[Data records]

+--

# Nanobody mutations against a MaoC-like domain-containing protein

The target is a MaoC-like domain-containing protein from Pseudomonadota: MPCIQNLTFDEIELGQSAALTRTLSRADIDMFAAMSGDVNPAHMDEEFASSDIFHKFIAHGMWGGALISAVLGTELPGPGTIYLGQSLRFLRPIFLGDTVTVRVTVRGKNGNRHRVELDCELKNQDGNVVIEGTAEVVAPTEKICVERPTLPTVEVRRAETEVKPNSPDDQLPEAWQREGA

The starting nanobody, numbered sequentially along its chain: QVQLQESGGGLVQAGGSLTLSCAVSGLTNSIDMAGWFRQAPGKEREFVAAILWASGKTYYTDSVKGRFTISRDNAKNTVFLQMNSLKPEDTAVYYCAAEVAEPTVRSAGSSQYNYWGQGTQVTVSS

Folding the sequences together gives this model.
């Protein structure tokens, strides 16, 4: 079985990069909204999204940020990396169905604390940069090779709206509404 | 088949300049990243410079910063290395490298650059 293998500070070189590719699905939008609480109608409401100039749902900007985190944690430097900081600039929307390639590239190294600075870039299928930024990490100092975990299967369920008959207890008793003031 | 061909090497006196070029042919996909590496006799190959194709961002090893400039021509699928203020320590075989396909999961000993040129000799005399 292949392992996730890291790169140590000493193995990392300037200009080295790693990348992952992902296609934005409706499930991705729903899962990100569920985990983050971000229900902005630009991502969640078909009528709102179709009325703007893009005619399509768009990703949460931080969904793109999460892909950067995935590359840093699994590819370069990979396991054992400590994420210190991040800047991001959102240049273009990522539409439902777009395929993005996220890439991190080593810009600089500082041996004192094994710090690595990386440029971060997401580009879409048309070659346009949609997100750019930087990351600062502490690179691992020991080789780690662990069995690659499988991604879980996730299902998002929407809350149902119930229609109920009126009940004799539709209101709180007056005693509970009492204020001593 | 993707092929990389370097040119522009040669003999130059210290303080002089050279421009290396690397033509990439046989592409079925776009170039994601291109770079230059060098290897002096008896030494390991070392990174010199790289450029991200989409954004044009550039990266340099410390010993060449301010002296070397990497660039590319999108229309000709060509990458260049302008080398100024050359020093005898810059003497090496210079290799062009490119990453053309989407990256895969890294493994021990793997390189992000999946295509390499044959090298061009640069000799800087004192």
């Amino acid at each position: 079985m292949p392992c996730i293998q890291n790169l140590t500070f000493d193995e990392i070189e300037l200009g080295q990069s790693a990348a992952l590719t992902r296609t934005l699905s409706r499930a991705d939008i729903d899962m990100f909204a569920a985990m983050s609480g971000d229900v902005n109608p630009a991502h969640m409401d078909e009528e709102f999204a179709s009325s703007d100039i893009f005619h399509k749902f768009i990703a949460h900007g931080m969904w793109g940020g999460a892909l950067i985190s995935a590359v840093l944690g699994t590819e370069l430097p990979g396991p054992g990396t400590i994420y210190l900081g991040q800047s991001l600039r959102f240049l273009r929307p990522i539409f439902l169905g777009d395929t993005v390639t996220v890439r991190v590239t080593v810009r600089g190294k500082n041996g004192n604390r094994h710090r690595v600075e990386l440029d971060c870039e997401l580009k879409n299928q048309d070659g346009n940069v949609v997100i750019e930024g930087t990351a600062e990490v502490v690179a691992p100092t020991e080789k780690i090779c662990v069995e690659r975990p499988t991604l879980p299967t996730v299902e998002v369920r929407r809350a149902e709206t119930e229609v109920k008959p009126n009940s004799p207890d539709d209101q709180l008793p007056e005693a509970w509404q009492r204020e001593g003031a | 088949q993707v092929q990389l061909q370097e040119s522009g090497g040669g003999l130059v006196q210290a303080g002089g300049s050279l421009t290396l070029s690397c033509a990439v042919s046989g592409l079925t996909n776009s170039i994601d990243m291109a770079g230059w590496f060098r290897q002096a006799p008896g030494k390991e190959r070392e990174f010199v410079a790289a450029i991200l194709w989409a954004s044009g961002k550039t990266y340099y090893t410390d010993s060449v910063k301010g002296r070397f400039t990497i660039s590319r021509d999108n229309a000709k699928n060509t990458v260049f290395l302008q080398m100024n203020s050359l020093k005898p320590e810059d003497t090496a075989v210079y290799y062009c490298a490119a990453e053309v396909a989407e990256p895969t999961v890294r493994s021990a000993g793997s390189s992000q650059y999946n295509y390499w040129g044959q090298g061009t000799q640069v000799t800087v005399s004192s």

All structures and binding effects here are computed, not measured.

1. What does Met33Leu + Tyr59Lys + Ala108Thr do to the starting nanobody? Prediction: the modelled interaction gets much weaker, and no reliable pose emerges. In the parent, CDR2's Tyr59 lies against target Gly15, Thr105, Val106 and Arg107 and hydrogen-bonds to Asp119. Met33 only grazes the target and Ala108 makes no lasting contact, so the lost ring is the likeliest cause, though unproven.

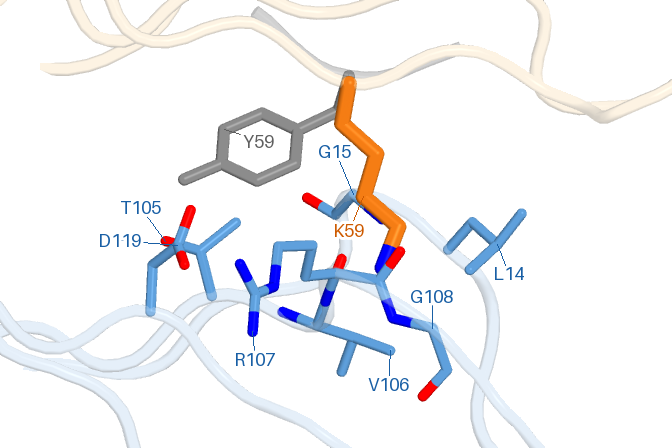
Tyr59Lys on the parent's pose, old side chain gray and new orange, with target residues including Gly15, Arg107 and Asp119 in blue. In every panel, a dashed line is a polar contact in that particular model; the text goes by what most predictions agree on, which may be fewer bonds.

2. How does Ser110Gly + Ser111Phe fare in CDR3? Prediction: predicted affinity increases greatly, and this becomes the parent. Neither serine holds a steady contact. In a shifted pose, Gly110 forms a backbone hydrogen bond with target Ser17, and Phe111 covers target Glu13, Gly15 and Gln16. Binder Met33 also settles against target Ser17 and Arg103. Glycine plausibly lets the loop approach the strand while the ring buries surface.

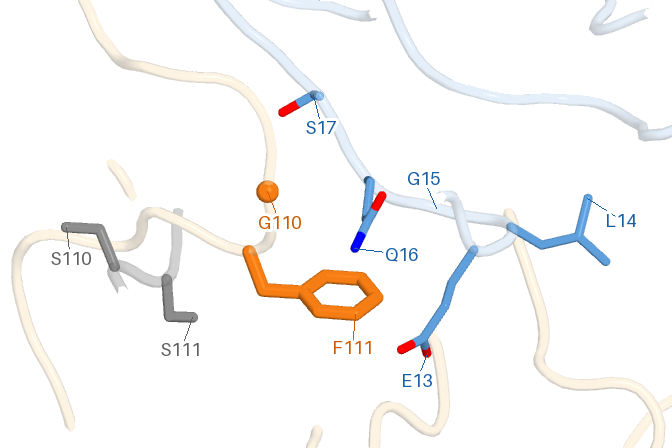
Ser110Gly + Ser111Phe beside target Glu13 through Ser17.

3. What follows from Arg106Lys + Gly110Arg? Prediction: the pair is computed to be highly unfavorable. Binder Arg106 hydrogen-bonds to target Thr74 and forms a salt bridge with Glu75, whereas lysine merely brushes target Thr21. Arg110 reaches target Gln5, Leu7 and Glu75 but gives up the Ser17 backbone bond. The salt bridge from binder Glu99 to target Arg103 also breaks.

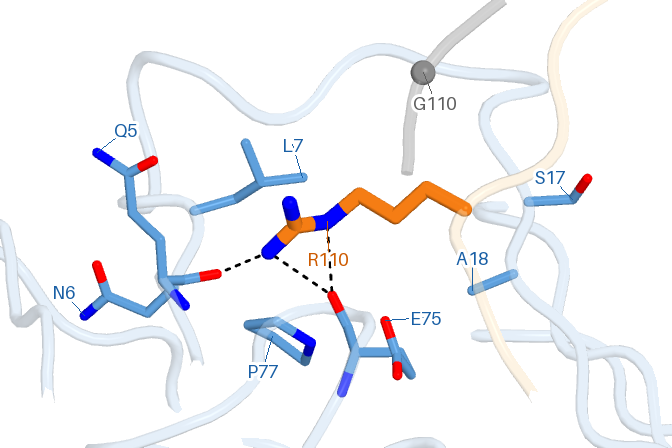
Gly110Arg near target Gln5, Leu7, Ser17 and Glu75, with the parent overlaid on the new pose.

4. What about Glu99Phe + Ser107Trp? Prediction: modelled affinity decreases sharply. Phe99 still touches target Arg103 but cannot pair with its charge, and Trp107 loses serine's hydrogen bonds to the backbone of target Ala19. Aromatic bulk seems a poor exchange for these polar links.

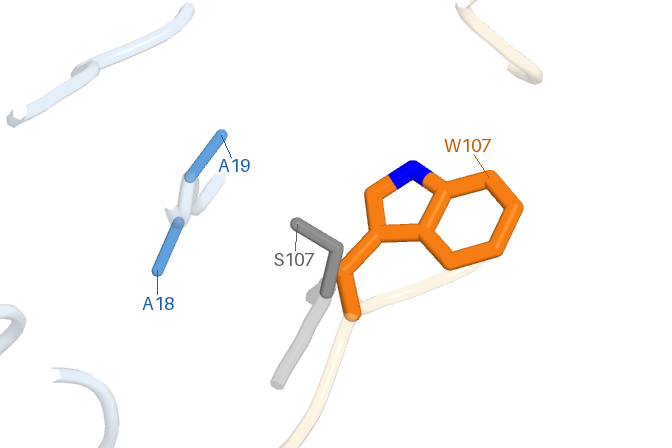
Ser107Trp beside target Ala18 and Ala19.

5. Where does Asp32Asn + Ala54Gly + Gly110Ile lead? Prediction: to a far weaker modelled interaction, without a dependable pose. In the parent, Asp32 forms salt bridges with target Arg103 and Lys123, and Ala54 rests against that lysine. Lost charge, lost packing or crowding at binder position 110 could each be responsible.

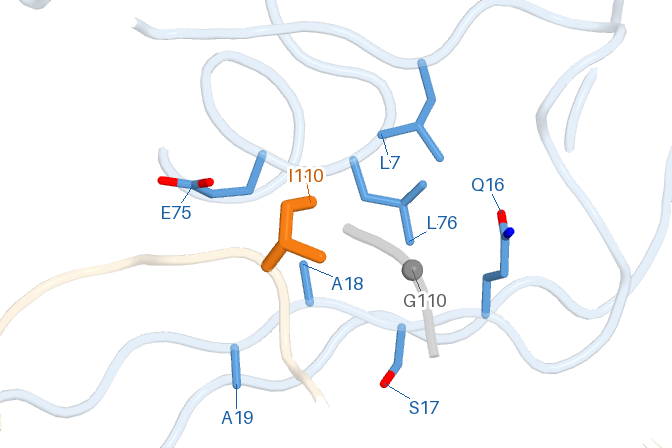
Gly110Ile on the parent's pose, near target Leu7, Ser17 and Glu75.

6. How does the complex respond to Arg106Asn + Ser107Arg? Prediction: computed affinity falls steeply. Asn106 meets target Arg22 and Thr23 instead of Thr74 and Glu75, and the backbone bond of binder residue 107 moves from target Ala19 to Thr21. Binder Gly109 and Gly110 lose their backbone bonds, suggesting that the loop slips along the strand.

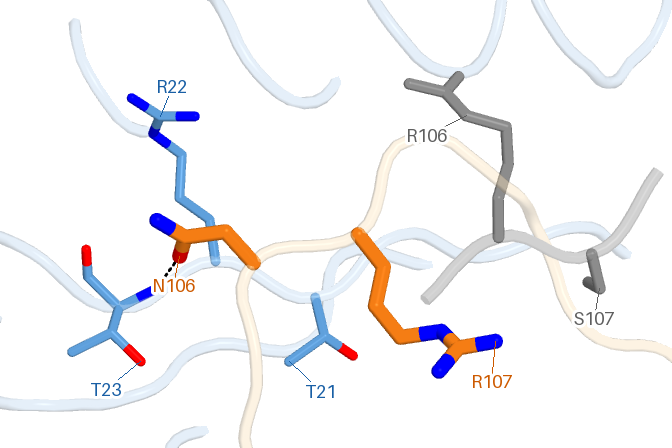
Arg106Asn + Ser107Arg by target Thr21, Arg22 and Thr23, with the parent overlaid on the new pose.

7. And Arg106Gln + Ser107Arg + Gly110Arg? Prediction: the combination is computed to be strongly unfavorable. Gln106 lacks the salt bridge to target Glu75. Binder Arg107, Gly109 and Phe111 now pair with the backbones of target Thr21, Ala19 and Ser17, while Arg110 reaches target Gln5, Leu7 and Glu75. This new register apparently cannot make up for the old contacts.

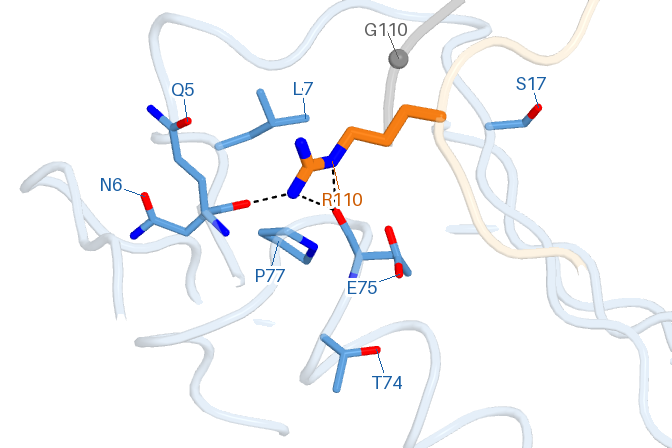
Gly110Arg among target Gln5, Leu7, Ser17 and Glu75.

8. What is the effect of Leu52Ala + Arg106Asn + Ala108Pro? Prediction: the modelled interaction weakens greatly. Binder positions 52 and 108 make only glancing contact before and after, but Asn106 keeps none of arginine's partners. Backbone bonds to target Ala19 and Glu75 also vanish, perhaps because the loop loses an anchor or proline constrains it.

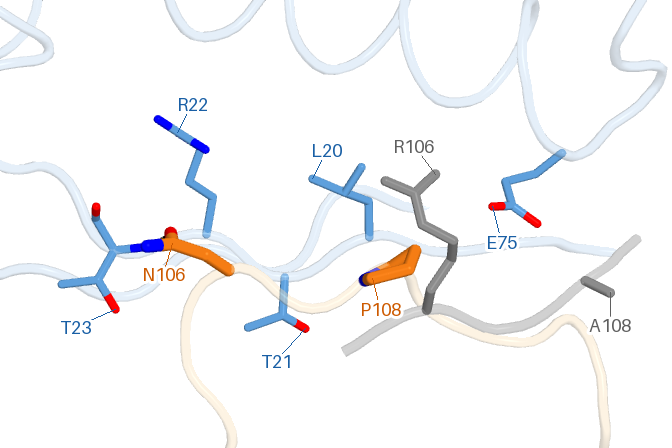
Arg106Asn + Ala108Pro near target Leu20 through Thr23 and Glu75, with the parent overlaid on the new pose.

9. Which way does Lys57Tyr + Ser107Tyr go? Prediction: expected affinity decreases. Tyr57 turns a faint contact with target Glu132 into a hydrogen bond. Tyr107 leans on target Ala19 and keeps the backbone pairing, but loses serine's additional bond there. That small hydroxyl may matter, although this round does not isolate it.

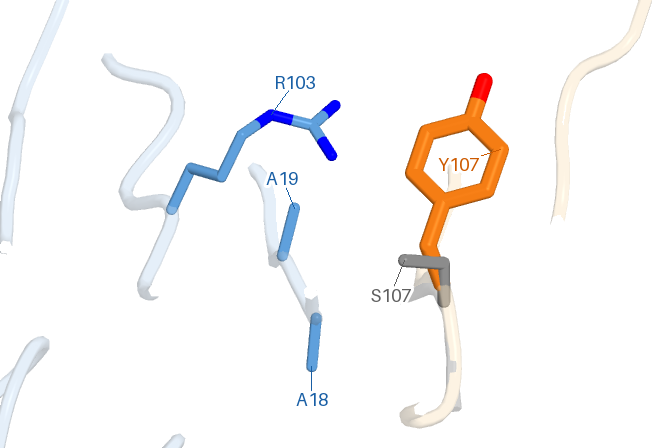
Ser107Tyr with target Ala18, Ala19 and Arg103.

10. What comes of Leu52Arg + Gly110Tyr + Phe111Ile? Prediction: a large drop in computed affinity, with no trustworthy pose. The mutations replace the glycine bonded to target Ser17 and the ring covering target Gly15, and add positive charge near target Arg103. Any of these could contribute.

+--

_Problem details_.
Could you repeat, exactly, only the lines above starting at the one that has "6. How does" and stopping after the one that has "Ser107Tyr with target", without the pictures?

_Problem solution_.
6. How does the complex respond to Arg106Asn + Ser107Arg? Prediction: computed affinity falls steeply. Asn106 meets target Arg22 and Thr23 instead of Thr74 and Glu75, and the backbone bond of binder residue 107 moves from target Ala19 to Thr21. Binder Gly109 and Gly110 lose their backbone bonds, suggesting that the loop slips along the strand.

Arg106Asn + Ser107Arg by target Thr21, Arg22 and Thr23, with the parent overlaid on the new pose.

7. And Arg106Gln + Ser107Arg + Gly110Arg? Prediction: the combination is computed to be strongly unfavorable. Gln106 lacks the salt bridge to target Glu75. Binder Arg107, Gly109 and Phe111 now pair with the backbones of target Thr21, Ala19 and Ser17, while Arg110 reaches target Gln5, Leu7 and Glu75. This new register apparently cannot make up for the old contacts.

Gly110Arg among target Gln5, Leu7, Ser17 and Glu75.

8. What is the effect of Leu52Ala + Arg106Asn + Ala108Pro? Prediction: the modelled interaction weakens greatly. Binder positions 52 and 108 make only glancing contact before and after, but Asn106 keeps none of arginine's partners. Backbone bonds to target Ala19 and Glu75 also vanish, perhaps because the loop loses an anchor or proline constrains it.

Arg106Asn + Ala108Pro near target Leu20 through Thr23 and Glu75, with the parent overlaid on the new pose.

9. Which way does Lys57Tyr + Ser107Tyr go? Prediction: expected affinity decreases. Tyr57 turns a faint contact with target Glu132 into a hydrogen bond. Tyr107 leans on target Ala19 and keeps the backbone pairing, but loses serine's additional bond there. That small hydroxyl may matter, although this round does not isolate it.

Ser107Tyr with target Ala18, Ala19 and Arg103.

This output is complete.